Average monthly interest rates continue to fall year-on-year

Regulated bridging loans increased market share 

2nd charge loans saw highest market volume in 2019

Average LTV levels fell to an average of 53%

Director’s comments

Gareth Lewis, commercial director at MT Finance comments:

“Despite a disruptive year for the property market owing to the political uncertainty, the figures provided for 2019 were encouraging. Property professionals have continued to utilise bridging finance as a tool to support their investment. We have also seen heavy refurbishment continue to grow as investors and developers look to maximise their capital returns.

“It will be interesting to see how next quarter’s figures will be affected as visibility on Brexit continues to improve.”

Kit Thompson, Director – Short Term Lending & Development Finance at Brightstar comments: 

“I am not surprised that lending for 2019 was down on the previous year and that Q4 completions were also down Vs the rest of the year. It was a difficult year in general with the general election and Brexit, but with a more stable government and Brexit done, I expect to see things moving again in 2020 for a better year.

“The level of new enquiries is high, and we have been extremely busy from early in the New Year. I expect those pipeline cases that were stuck in Q4 to complete now and things should start moving again now. Bridging demand remains high and with plenty of competition out there amongst lenders all flush with liquidity, there is pressure on rates to remain low – all good news for borrowers. I think we will see growth again in 2020.”

Chris Whitney, Head of Specialist Lending at Enness comments:

“I think these figures show how robust the short-term finance market now is.

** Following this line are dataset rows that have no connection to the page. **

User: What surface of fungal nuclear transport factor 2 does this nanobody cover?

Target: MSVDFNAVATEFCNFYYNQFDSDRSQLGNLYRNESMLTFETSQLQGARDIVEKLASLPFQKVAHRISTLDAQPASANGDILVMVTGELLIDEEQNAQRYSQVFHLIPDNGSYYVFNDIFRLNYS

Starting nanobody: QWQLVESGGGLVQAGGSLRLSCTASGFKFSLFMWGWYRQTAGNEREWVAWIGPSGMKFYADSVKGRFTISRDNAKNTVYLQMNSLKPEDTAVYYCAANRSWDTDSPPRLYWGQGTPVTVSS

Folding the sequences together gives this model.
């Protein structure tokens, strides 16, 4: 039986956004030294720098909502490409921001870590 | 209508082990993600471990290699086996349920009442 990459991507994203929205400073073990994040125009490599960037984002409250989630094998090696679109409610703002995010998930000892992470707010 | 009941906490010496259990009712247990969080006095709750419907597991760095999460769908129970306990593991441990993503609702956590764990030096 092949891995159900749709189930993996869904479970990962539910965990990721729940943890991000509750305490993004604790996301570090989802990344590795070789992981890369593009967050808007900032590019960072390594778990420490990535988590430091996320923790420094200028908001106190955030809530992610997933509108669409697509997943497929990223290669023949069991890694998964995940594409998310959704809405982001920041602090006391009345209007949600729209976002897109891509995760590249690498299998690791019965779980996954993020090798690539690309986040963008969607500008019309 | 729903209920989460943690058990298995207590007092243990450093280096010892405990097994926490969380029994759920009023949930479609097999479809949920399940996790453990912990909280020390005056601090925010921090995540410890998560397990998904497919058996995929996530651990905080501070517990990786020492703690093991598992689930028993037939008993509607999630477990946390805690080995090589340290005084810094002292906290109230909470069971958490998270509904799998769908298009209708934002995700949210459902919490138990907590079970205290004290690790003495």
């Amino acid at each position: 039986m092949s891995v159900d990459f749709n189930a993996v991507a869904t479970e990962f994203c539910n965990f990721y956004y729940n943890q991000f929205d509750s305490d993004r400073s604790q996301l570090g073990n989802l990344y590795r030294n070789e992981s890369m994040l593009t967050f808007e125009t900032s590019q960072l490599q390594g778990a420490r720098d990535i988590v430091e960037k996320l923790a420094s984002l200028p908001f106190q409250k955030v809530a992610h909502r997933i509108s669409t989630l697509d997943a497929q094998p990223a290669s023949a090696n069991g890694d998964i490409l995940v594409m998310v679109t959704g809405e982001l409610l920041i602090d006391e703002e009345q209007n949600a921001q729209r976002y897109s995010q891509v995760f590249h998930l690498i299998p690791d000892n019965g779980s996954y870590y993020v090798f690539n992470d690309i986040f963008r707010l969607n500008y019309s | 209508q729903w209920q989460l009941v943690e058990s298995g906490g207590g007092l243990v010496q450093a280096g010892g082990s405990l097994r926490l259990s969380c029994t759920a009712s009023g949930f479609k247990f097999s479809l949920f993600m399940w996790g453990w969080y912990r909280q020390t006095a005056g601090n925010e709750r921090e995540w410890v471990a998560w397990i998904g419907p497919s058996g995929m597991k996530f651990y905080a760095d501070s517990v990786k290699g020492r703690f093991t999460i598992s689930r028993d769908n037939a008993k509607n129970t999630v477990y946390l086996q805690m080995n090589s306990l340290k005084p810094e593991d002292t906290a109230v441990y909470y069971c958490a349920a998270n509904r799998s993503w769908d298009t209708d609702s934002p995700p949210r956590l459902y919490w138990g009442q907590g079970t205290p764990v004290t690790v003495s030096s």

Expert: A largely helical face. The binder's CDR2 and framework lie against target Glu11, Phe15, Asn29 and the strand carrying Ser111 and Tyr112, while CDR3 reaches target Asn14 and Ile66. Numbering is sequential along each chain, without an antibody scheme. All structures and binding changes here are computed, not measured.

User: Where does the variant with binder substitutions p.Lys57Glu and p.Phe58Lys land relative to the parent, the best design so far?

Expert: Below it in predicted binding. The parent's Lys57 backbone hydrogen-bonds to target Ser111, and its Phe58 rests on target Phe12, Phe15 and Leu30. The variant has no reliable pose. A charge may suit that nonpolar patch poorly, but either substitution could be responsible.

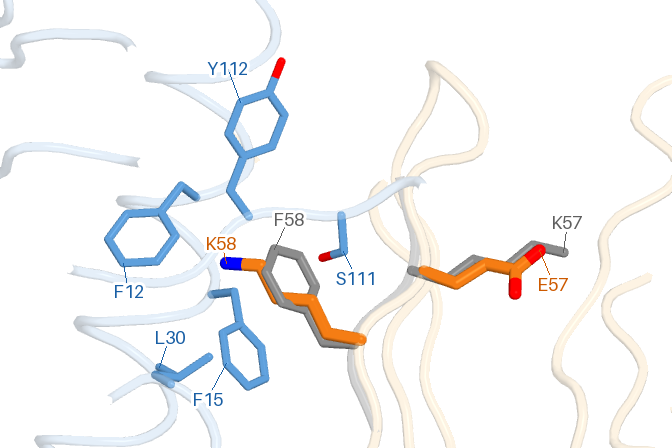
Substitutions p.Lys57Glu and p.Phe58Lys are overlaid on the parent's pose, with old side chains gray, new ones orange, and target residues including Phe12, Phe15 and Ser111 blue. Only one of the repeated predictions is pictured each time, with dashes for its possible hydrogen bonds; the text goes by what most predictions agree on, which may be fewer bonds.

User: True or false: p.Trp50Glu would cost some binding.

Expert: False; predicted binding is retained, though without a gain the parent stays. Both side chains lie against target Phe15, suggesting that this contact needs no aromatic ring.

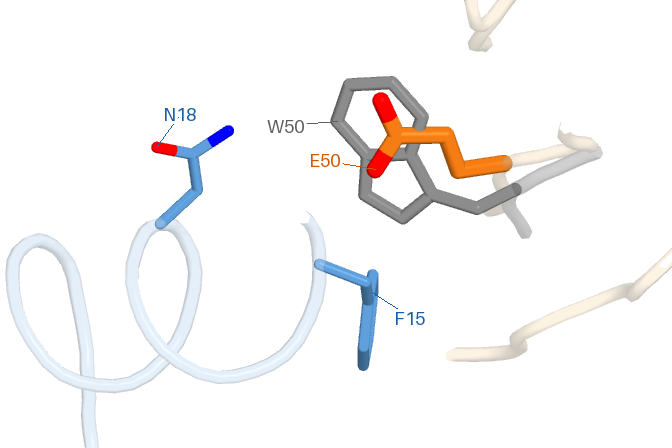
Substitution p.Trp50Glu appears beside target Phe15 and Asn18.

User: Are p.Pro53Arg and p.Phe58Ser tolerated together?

“I am not surprised to see second charge loans increasing. My view is that the cost of funds has fallen in the sector to a level where a flexible second charge facility has become a very cost-effective finance solution compared to some more traditional options.

“Whilst the quantum of money fell it was less than 5% which in such a turbulent year, with Brexit and election uncertainties, I think we should be satisfied. My view is that the fall in loan quantum has a strong correlation to difficulties in getting properties valued at the right level, with valuers worried about where the economy was heading and having to use distressed sales as comparables with trading volumes lower. Therefore, many loans didn’t happen or did so at a lower level.

“I believe we have already seen a shift in valuer sentiment post-election, and I think 2020 will be a big year for this industry.”